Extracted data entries
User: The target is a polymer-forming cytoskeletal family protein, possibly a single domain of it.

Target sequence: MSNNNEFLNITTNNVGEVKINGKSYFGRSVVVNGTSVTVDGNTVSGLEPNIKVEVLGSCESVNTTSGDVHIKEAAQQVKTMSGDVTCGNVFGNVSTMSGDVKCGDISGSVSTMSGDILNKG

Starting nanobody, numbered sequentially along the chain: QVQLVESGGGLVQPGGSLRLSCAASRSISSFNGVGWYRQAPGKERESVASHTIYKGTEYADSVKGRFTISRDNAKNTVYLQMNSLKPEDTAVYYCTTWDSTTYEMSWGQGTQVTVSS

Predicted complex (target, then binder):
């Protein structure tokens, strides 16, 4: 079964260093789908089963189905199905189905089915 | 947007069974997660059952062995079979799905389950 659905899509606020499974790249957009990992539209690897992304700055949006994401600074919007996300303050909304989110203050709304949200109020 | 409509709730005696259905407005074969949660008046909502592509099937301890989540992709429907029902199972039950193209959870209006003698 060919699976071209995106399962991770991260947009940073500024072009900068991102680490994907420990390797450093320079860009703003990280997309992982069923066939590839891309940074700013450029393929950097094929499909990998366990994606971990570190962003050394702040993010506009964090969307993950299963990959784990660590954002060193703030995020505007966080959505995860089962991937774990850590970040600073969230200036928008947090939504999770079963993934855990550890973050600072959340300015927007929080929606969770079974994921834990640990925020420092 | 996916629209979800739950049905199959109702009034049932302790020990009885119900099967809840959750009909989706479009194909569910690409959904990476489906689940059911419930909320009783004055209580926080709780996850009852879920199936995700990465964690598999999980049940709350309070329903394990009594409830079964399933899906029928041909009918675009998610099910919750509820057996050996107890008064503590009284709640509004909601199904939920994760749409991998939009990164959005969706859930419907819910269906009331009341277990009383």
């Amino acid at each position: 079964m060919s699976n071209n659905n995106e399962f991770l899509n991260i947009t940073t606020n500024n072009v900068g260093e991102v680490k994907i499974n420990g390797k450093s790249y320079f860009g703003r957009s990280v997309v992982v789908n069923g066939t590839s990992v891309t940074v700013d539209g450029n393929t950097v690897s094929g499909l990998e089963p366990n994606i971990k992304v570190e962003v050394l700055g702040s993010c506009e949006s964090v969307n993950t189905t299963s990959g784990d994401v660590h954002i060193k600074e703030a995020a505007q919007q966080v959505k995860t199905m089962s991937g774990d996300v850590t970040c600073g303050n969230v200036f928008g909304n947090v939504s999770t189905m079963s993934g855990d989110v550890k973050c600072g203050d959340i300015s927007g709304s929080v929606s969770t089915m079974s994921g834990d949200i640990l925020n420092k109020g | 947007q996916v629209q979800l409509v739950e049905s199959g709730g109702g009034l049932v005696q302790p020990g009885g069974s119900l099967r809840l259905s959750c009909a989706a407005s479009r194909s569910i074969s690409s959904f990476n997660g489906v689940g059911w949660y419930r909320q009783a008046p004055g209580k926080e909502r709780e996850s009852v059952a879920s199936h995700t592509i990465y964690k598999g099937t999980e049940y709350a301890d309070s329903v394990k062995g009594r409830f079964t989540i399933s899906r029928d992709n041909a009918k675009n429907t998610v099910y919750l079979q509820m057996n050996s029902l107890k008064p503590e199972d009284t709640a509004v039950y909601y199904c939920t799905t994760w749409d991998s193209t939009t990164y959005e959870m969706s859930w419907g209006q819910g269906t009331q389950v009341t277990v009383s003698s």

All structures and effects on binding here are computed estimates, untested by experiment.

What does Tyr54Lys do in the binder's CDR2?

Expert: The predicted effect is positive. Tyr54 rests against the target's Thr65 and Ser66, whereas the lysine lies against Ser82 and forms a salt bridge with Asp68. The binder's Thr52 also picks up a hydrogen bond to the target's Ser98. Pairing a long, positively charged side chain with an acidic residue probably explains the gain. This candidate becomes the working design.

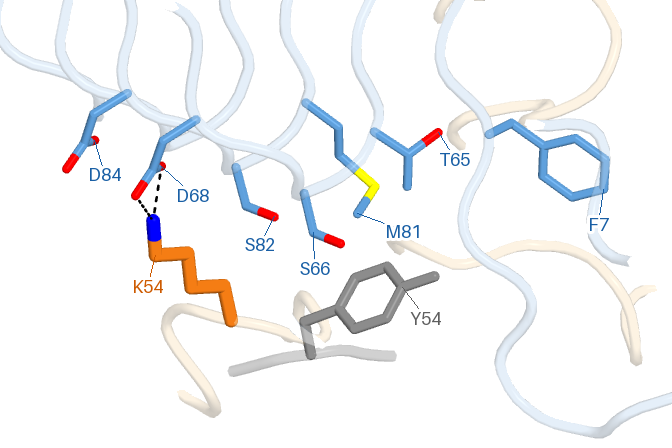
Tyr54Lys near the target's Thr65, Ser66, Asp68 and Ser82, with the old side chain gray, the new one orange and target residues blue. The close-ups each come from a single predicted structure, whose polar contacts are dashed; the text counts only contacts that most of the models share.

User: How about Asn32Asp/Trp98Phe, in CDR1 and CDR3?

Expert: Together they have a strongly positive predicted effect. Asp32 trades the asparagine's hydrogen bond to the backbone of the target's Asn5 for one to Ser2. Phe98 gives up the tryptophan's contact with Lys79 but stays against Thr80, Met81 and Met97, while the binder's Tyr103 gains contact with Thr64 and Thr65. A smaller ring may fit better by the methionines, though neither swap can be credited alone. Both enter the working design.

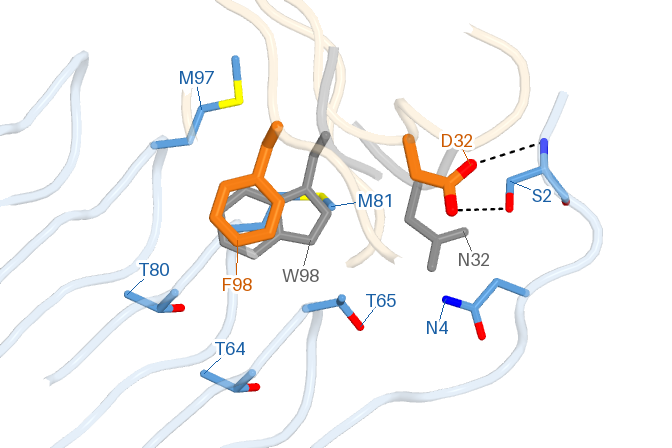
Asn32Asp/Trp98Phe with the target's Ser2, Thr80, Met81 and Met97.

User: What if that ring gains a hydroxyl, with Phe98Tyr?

Exercise prompt
Of the lines in the data, report each one containing the string "that".

Response for this exercise
Tyr54Lys near the target's Thr65, Ser66, Asp68 and Ser82, with the old side chain gray, the new one orange and target residues blue. The close-ups each come from a single predicted structure, whose polar contacts are dashed; the text counts only contacts that most of the models share.
User: What if that ring gains a hydroxyl, with Phe98Tyr?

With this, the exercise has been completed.